"Autismo e Análise do Comportamento"

( texto publicado na Folha de São Paulo online, em 2014)

Por : Dra Maria Martha Costa Hubner

         O artigo “Autismo e Psicanálise”, de Nilde Jacob Parada Franch Franch (Tendências/Debates), publicado no último dia 13 de setembro, queixa-se de que a Psicanálise vem sendo negligenciada como uma opção de tratamento, tanto pela mídia, como por algumas políticas de saúde política, e a defende como uma opção legítima. Se a Psicanálise é um opção legítima ou não para o tratamento do autismo, cabe aos psicanalistas demostrarem a eficácia de suas técnicas para o tratamento do autismo. Por outro lado, o que não cabe aos psicanalistas (ou ao psicanalista autor da matéria), é criticar as técnicas e os resultados de uma abordagem psicológica cujas evidências de sua eficácia para o tratamento do autismo são abundantes na literatura científica há décadas. "A terapia comportamental, Análise do Comportamento, por sua vez, desde 1988 vem reunindo evidências científicas para a comprovação da eficácia da Análise do Comportamento, também conhecida como “ABA”.

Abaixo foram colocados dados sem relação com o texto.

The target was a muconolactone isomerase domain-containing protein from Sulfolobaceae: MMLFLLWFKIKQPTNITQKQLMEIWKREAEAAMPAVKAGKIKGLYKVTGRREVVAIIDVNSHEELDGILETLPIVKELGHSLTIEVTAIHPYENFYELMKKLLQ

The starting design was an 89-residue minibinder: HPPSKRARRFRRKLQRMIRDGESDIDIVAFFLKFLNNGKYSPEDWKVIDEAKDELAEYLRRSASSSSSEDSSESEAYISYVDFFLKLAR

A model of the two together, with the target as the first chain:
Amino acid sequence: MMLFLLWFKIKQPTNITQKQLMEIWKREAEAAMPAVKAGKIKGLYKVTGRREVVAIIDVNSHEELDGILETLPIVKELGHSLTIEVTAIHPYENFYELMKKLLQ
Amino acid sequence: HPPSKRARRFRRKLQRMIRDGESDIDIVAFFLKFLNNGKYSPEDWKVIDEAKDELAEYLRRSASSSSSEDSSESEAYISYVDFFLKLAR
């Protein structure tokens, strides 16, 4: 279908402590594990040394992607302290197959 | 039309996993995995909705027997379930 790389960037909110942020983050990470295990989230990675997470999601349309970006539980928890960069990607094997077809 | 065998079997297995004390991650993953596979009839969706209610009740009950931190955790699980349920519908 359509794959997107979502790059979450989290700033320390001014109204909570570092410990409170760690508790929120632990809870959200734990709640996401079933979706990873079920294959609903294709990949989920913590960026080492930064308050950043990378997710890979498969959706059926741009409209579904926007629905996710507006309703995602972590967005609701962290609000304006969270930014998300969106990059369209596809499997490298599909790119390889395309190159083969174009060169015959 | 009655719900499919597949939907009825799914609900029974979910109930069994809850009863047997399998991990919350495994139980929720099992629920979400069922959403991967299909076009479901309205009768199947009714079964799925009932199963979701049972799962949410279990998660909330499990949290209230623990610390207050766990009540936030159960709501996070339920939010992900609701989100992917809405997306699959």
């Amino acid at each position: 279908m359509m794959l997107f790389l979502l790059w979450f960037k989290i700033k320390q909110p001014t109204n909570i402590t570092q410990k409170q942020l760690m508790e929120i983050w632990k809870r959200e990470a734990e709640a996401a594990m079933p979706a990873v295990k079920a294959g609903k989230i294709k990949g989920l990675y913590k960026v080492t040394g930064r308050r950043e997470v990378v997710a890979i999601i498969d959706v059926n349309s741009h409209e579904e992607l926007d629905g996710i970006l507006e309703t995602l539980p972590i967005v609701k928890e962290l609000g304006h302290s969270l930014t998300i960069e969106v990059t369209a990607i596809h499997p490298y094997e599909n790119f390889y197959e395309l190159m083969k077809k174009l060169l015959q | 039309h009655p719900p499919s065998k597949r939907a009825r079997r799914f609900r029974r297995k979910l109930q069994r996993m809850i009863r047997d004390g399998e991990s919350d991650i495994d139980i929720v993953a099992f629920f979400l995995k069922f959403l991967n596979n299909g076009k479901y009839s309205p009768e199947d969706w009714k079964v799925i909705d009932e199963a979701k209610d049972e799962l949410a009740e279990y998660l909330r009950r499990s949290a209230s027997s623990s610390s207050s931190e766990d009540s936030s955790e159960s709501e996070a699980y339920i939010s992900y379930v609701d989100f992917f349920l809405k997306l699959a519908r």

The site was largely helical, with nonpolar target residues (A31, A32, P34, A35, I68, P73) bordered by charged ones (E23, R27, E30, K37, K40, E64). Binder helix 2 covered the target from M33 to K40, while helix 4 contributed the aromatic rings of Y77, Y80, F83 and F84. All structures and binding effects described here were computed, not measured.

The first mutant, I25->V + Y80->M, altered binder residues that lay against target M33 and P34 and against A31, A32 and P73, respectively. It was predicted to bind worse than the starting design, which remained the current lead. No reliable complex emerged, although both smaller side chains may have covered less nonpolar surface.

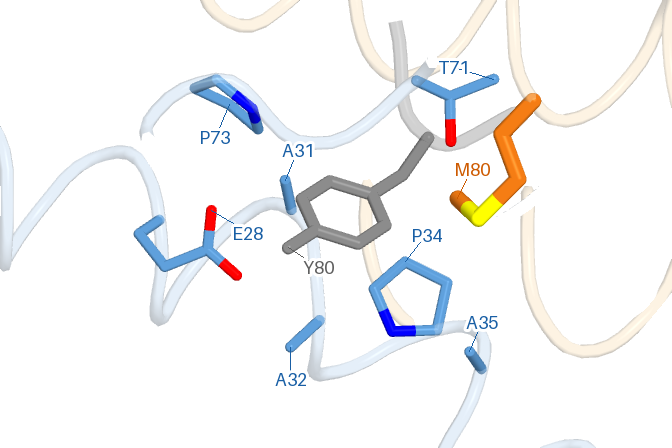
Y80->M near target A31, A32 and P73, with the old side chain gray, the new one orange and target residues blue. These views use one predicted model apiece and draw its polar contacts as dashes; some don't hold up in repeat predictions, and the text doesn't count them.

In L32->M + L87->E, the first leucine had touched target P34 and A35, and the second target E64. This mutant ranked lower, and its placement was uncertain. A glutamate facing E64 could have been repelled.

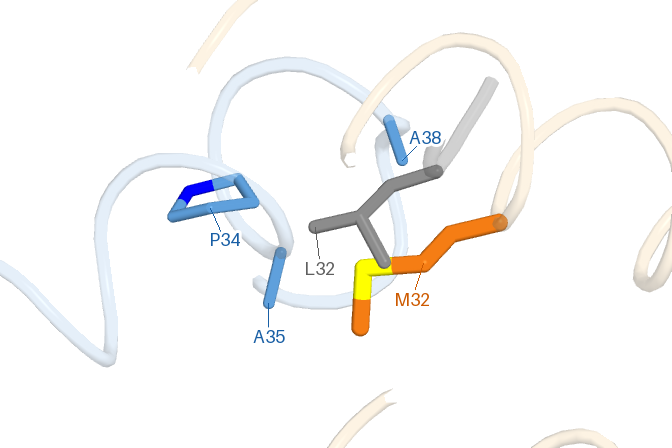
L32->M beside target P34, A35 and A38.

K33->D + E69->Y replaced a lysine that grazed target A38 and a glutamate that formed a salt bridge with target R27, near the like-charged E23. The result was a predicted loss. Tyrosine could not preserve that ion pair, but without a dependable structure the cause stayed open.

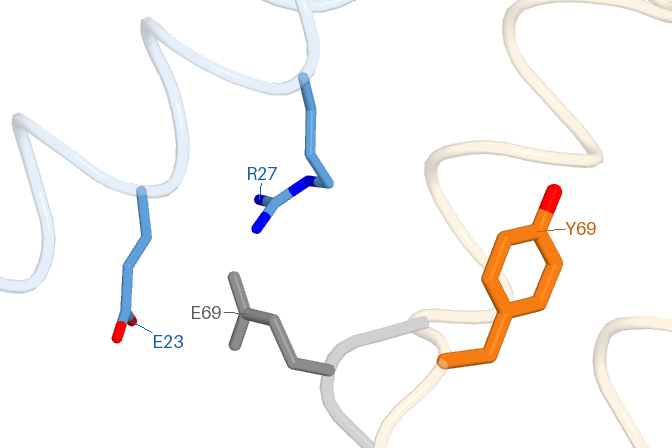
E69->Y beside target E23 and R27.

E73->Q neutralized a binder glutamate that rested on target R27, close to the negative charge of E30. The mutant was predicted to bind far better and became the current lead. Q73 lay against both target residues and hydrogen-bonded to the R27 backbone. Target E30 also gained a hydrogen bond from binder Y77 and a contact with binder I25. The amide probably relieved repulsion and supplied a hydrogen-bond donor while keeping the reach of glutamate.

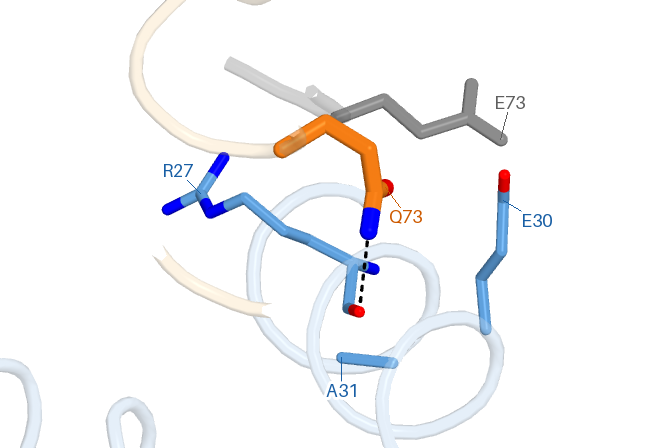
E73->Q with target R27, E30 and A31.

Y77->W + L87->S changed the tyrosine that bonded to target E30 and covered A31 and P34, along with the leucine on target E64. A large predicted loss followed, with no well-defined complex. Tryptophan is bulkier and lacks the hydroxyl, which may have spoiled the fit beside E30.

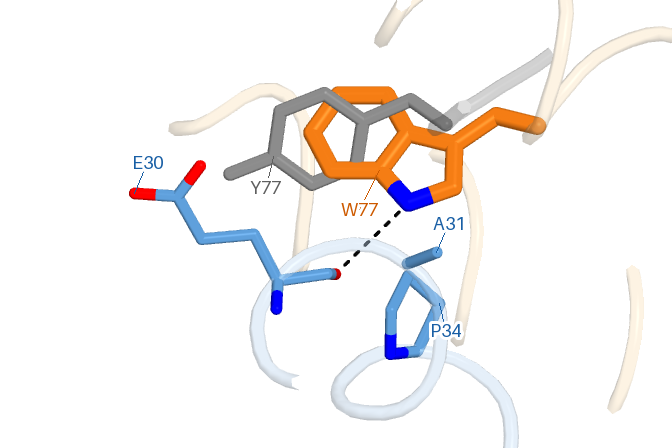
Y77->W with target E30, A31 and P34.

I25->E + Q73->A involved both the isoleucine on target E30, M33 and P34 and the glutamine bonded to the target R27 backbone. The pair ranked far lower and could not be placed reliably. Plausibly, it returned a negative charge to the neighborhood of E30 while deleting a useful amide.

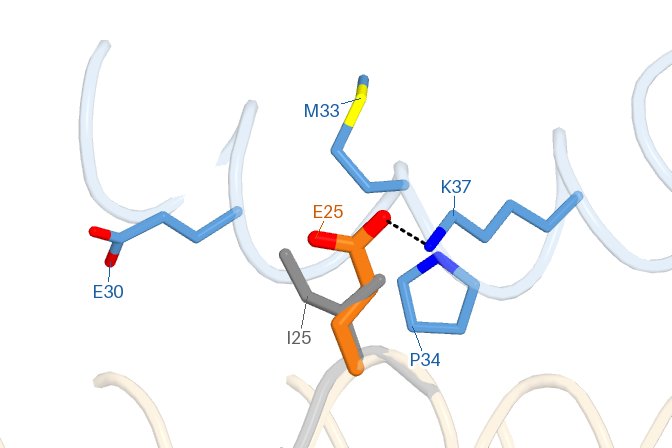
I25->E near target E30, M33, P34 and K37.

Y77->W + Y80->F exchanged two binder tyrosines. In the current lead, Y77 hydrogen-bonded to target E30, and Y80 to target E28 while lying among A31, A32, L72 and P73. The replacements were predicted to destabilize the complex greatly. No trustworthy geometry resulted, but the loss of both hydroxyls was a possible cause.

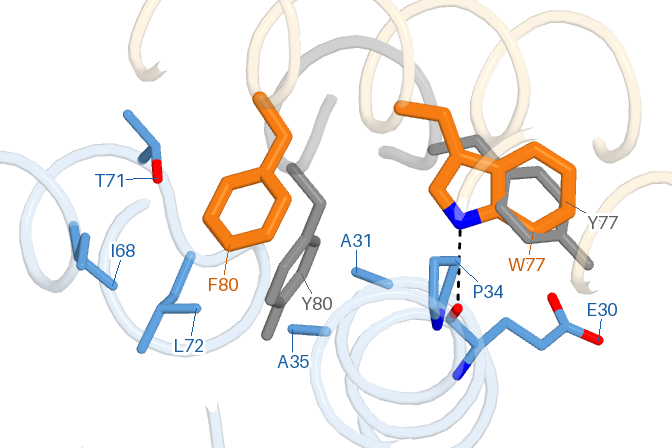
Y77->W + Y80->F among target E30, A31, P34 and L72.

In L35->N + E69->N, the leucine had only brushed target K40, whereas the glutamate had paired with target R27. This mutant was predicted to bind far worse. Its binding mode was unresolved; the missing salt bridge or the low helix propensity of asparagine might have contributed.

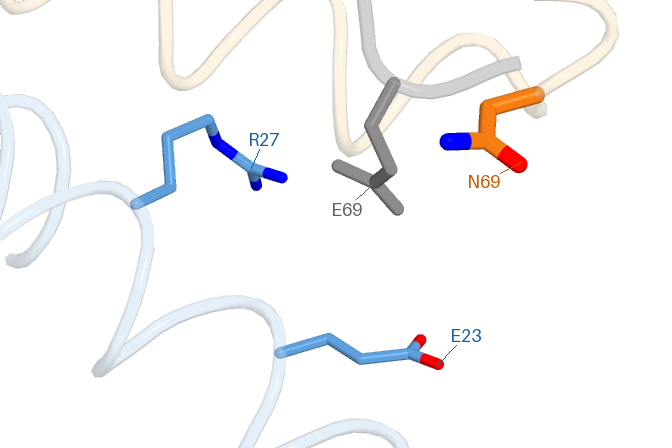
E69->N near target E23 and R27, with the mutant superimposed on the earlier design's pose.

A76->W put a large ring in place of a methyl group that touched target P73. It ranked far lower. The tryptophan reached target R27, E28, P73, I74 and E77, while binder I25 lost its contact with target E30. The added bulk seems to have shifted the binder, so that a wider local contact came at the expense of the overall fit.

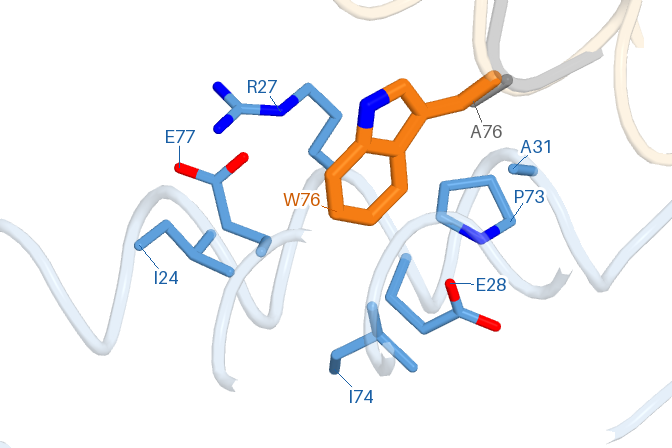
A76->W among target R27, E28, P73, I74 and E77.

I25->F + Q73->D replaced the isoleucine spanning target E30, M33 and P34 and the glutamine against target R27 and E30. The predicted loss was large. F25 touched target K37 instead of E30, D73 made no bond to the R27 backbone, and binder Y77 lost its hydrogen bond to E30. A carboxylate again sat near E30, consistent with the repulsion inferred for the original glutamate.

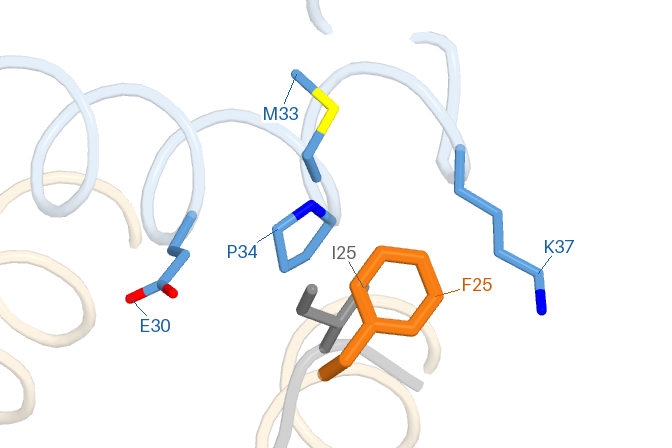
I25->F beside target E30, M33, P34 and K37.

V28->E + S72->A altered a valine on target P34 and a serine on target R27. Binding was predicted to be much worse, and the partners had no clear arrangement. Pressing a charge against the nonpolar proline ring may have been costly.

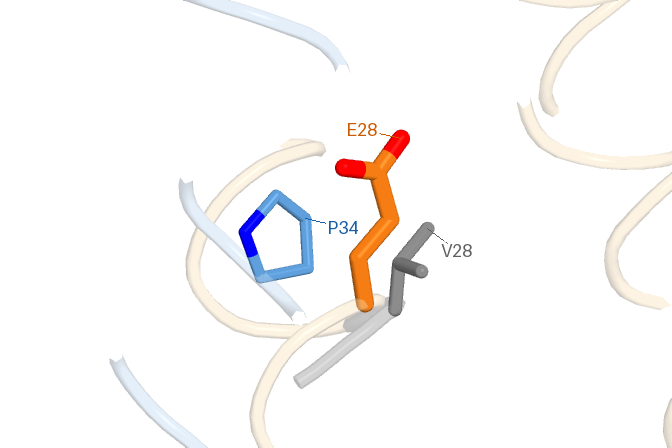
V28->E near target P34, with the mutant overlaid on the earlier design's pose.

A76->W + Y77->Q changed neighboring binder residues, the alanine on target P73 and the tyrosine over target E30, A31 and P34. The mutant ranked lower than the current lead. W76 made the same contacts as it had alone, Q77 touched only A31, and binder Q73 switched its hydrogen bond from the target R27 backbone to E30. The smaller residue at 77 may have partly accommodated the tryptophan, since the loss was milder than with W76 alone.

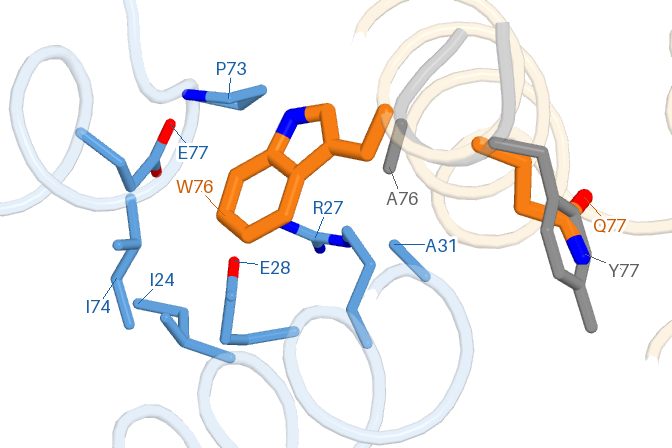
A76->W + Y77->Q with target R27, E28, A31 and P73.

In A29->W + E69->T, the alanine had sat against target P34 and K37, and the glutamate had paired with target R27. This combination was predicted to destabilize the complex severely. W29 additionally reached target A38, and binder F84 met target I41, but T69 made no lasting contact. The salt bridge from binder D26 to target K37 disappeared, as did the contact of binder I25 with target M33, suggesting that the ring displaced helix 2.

         O estudo pioneiro da Análise do Comportamento é de I. Lovaas (1988), em que 19 crianças de 4 a 5 anos,   diagnosticadas com autismo, foram submetidas à 40 horas de atendimento ( hoje conhecido como Tratamento Precoce Intensivo); dois anos depois o QI dessas crianças havia aumentado 20 pontos, em média; chegando próximo ao normal; nove dessas crianças aumentaram em 30 pontos, ficando acima do normal  e foram inseridas em sala de aula regular;

         Crianças com o mesmo diagnóstico que não foram submetidas ao tratamento intensivo, não apresentaram melhoras e o QI ficou em torno de 50 (o normal é considerado 85);

         Quando tinham entre  11 e 14 anos de idade, as crianças submetidas ao trabalho em Análise do Comportamento  continuavam bem, incluídos na escola e sociedade  e com comportamentos considerados típicos.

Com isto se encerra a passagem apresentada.